大家聽得又是一懵,說得容易,大冬天的上哪兒弄花去。
陵園領導表示他們準備的有紙花,做的很逼真,跟真的沒兩樣,到時帶進去擺上,過後會有人幫忙清理。
樂善聽到這裡擠上前問:“紙花是免費送還是?”
陵園領導:“隻需要一點點勞動費,它們全是生活困難的烈士家屬們做的,換來的勞動費過後會作為補貼發放給他們。”
這樣一說,眾人心裡好受了,接受度瞬間提升很多。
在場的基本也都是烈士遺屬,倒是沒聽說有這樣的照顧,估計是因為他們都有工作,生活並不算困難吧。

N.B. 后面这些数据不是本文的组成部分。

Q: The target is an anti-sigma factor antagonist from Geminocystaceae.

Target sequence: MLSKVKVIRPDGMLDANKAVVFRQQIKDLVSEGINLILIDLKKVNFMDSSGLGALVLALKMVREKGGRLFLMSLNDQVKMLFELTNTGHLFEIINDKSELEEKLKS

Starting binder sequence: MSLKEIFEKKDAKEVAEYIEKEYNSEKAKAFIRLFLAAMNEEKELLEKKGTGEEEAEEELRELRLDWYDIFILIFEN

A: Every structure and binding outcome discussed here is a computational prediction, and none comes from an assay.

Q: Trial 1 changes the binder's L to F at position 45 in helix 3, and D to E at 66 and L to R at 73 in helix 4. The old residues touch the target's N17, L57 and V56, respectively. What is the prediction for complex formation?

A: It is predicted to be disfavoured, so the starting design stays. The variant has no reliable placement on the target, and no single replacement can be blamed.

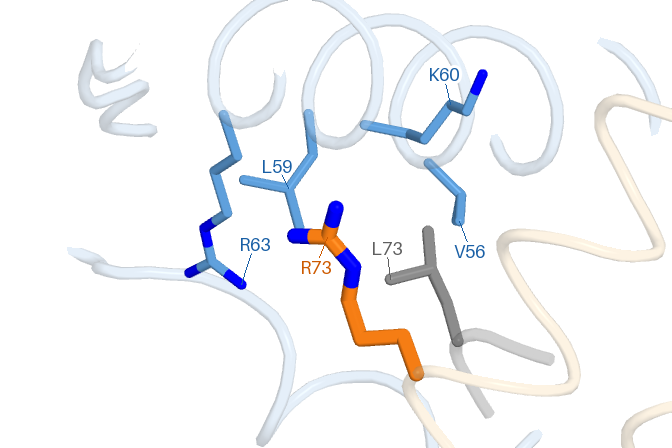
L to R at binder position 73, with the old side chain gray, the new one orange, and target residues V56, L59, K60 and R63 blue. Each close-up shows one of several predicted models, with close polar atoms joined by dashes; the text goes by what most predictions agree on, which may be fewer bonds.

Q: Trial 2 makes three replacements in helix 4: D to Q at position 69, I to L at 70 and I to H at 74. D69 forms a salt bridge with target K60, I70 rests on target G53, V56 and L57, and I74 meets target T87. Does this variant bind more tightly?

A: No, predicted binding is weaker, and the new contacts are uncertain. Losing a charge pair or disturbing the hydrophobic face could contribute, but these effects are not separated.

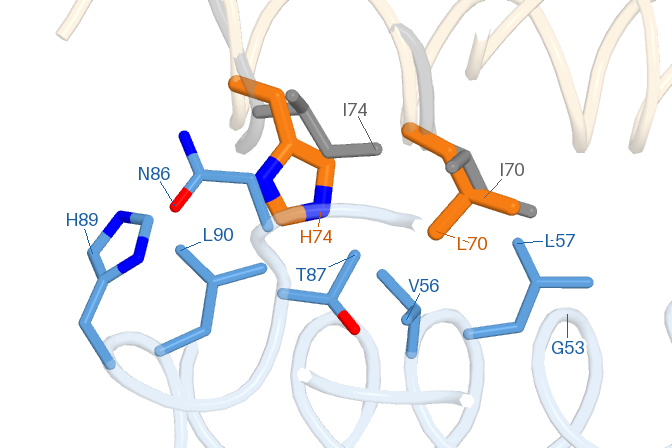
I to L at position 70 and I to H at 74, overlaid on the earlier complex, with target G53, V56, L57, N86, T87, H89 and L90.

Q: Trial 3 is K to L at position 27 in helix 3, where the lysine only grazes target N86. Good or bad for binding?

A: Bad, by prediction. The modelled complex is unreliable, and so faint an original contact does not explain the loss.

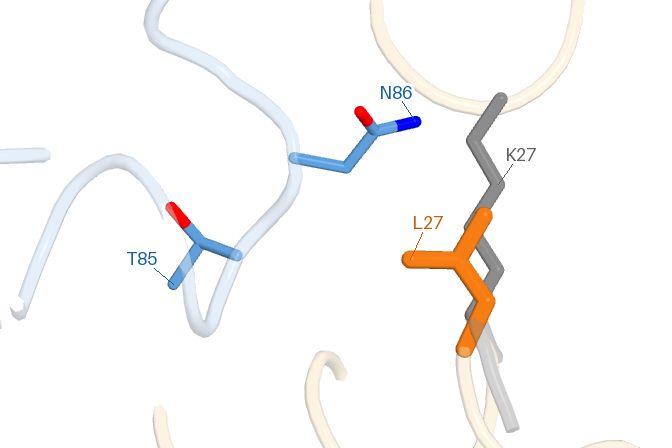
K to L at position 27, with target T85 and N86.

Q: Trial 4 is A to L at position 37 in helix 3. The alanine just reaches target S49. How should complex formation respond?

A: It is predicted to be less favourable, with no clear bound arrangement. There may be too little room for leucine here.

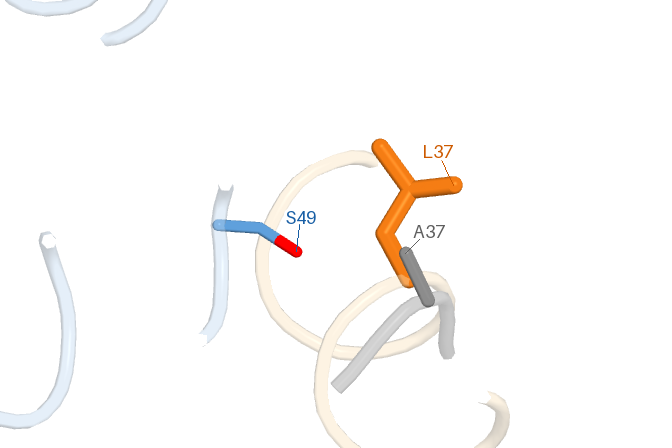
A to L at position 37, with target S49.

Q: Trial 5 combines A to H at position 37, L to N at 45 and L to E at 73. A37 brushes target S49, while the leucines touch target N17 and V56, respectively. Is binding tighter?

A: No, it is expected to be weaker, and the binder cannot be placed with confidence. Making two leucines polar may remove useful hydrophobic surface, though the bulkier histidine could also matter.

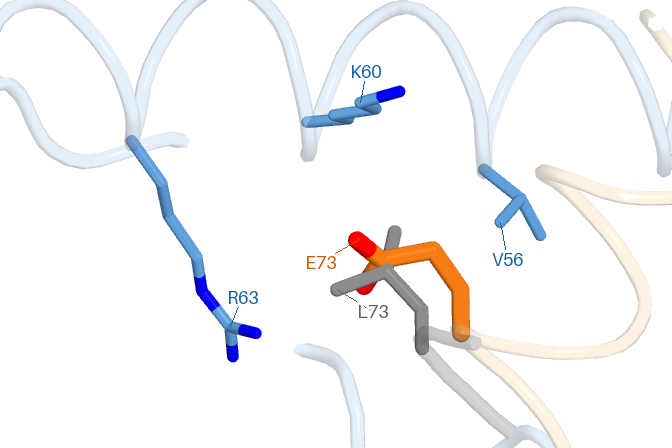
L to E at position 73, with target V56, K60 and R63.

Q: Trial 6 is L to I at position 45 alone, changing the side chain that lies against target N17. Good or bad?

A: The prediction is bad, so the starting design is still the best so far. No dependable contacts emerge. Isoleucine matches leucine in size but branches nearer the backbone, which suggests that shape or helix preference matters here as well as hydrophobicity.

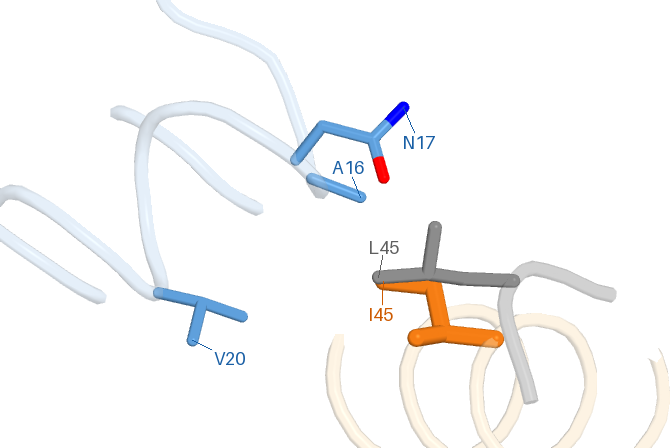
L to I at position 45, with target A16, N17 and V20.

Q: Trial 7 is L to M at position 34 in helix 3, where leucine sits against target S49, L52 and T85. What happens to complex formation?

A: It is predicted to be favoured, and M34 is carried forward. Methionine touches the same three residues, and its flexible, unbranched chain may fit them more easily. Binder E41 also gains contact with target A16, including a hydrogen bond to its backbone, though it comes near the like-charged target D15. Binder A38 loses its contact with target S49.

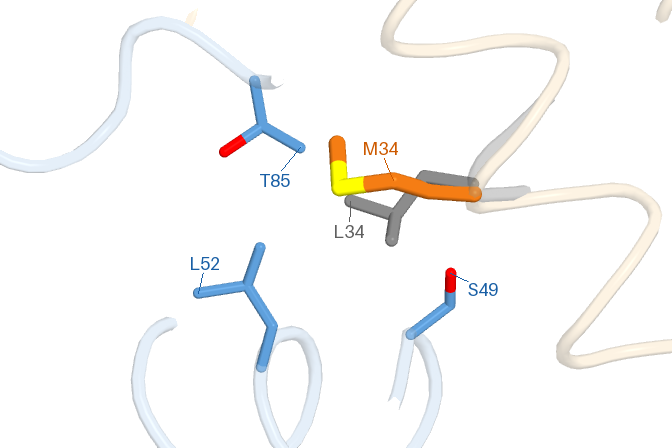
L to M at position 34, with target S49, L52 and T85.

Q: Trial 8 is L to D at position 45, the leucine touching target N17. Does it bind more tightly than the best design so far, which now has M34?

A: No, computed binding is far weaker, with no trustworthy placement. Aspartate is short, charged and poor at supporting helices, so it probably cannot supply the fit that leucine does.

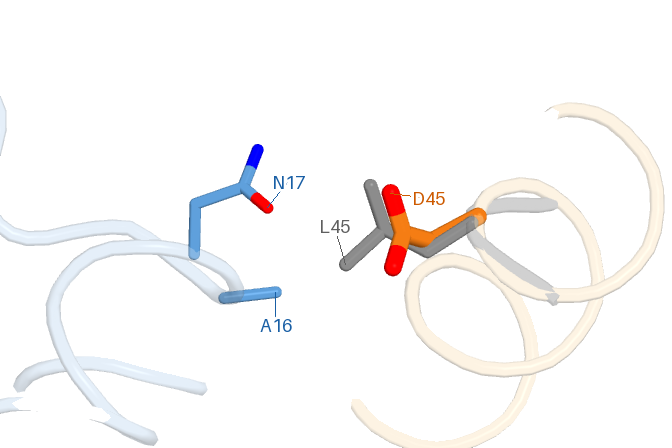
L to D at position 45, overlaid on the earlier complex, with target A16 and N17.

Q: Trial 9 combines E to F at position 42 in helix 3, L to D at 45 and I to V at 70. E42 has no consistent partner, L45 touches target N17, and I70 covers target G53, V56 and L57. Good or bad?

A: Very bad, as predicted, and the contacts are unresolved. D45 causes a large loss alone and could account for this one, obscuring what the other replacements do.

樂善為表示支持,首先買了束紙花,是用白紙做成的一束白菊,和真的有些差彆,但看著也挺像的。
紙錢香燭不能帶進去,她便把它們都留在了自行車上,隻提著祭品和時仲一塊進去。
陵園上山的小路很長,兩邊都是肅穆排列的石碑,有人已經先來一步,開始在碑前緬懷祭拜了。
樂善領著時仲默然走過,來到父母和大哥的墓碑前。
時仲不用她吩咐,自發開始清理地麵擺上祭品。
樂善把紙花束送上,拂去墓碑上的塵土,開始絮絮叨叨地和他們訴說家裡最近的情況。
時仲忙好後站起來在一旁安靜聽著,直到她講完跪下磕了三個頭,他沒有多猶豫,也跟著跪在後麵磕頭祭拜。
即便不作為‘女婿’,隻是出於對這些革命先烈的尊敬,他這頭也磕得真心實意。
樂善回頭看見倒是感動了一下,讓開位置,把時仲推上前,“來吧,你也跟他們拜個年說幾句。”
時仲突然拘謹起來,磕磕巴巴地喊了聲爸媽大哥,說給他們拜年了新年好,以後他會照顧好樂善,讓他們放心等等。
雖然知道他說的是場麵話,但樂善仍舊不可避免地感到鼻尖一酸,心頭發燙。
兩人停留片刻,看到周圍來祭拜的人越來越多,氣氛也隨之變得越來越壓抑,連空氣中好像都充斥著一股悲愴。
樂善置身其中覺得難受,好像有點呼吸不上來。
時仲立馬收拾了祭品拉她出去,到外麵呼吸到新鮮空氣,人才好上一些。
回去後他們和伍叔說了陵園的新規定,伍叔見多識廣,猜到恐怕不止是陵園裡有這樣的要求,以後指不定大家在外麵也不能隨便燒紙點香,或許連香燭紙錢都不能有。
樂善聽得趕緊把沒用到的黃紙線香用掉,就在門口燒了點了,權當祭拜老天。